TASK DIRECTIONS:
In the records that come next, find every line with "fell". Return those lines.

THE RECORDS:
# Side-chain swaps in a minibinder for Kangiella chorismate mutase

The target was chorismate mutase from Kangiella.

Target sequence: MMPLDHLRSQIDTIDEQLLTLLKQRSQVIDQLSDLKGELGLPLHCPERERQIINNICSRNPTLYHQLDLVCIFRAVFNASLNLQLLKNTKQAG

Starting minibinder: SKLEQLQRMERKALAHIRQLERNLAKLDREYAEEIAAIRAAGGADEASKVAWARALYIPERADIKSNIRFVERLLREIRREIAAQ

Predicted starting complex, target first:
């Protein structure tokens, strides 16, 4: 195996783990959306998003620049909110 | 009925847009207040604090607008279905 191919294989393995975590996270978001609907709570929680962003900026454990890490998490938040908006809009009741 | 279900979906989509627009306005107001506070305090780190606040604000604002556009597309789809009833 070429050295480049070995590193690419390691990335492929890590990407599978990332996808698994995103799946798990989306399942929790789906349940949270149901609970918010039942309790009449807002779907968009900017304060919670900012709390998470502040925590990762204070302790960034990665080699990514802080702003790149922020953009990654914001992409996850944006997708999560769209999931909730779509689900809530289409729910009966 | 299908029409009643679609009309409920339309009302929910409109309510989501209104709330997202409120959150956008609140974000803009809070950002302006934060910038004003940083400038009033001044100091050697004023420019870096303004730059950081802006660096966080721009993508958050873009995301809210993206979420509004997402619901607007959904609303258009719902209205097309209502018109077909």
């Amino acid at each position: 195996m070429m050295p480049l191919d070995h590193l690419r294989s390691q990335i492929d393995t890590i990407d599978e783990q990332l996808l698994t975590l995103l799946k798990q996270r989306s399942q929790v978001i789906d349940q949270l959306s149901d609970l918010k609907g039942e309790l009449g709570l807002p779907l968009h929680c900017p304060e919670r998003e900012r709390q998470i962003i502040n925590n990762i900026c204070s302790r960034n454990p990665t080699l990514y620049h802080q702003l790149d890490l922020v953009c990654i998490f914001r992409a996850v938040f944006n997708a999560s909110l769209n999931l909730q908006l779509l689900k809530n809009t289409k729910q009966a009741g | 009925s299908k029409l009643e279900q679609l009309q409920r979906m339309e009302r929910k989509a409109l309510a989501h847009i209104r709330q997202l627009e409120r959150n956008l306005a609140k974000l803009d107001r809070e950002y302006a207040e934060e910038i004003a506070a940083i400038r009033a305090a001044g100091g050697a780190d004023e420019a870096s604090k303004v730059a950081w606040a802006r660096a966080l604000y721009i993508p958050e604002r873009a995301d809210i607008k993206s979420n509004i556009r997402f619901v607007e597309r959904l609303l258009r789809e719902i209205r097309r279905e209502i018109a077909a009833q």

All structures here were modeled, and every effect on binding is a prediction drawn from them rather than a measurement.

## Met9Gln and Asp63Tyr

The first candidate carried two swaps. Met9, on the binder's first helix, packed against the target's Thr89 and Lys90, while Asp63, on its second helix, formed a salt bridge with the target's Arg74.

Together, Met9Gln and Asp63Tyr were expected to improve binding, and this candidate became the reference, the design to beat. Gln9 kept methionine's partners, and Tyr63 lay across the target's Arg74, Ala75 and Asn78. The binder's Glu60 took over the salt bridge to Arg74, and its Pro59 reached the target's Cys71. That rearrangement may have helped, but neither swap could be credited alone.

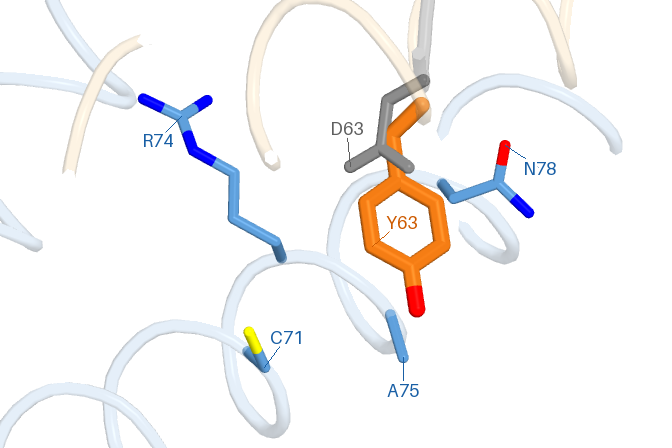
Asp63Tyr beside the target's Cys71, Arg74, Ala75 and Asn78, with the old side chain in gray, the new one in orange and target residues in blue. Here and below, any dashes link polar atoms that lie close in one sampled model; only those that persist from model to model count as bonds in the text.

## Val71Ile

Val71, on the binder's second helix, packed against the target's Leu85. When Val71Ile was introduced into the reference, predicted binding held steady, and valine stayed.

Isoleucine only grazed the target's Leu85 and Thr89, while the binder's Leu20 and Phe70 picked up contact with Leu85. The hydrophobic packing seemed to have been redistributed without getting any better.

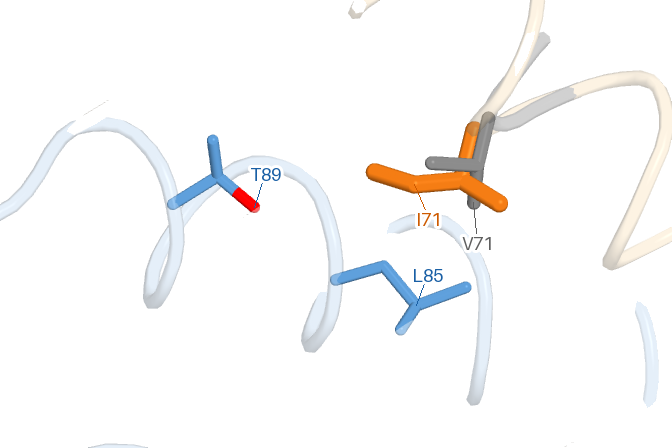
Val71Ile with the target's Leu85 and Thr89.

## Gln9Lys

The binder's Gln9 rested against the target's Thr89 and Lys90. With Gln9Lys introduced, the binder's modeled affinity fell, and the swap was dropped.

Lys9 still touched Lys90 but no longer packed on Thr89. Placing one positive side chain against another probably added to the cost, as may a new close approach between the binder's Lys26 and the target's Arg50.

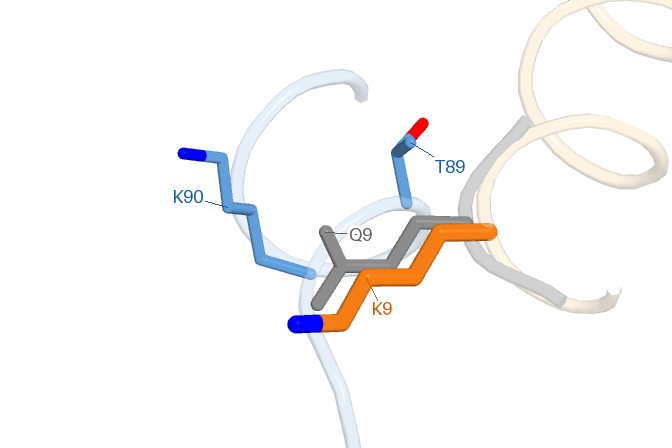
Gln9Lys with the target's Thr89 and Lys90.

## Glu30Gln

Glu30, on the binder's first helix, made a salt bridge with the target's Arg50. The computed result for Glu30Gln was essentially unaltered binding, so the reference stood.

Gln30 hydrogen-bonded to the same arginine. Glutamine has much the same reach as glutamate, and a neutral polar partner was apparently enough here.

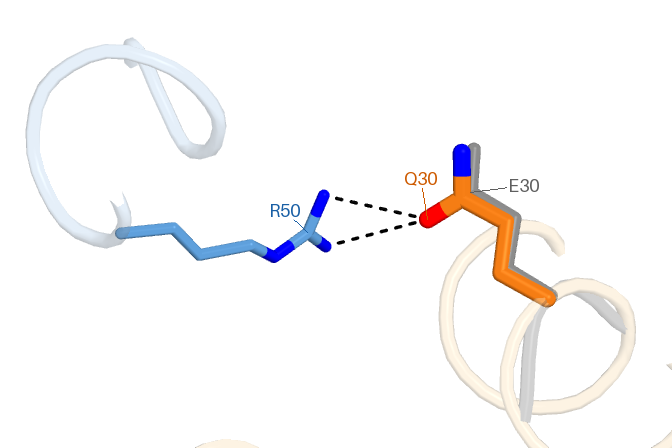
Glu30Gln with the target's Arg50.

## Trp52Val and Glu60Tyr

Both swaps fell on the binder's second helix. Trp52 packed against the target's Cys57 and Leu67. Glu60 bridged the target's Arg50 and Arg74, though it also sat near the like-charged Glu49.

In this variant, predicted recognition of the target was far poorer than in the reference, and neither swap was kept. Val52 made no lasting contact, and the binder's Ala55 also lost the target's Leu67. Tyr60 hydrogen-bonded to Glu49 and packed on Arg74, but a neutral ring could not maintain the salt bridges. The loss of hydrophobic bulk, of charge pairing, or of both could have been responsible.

RESULT BELOW:
The binder's Gln9 rested against the target's Thr89 and Lys90. With Gln9Lys introduced, the binder's modeled affinity fell, and the swap was dropped.
Both swaps fell on the binder's second helix. Trp52 packed against the target's Cys57 and Leu67. Glu60 bridged the target's Arg50 and Arg74, though it also sat near the like-charged Glu49.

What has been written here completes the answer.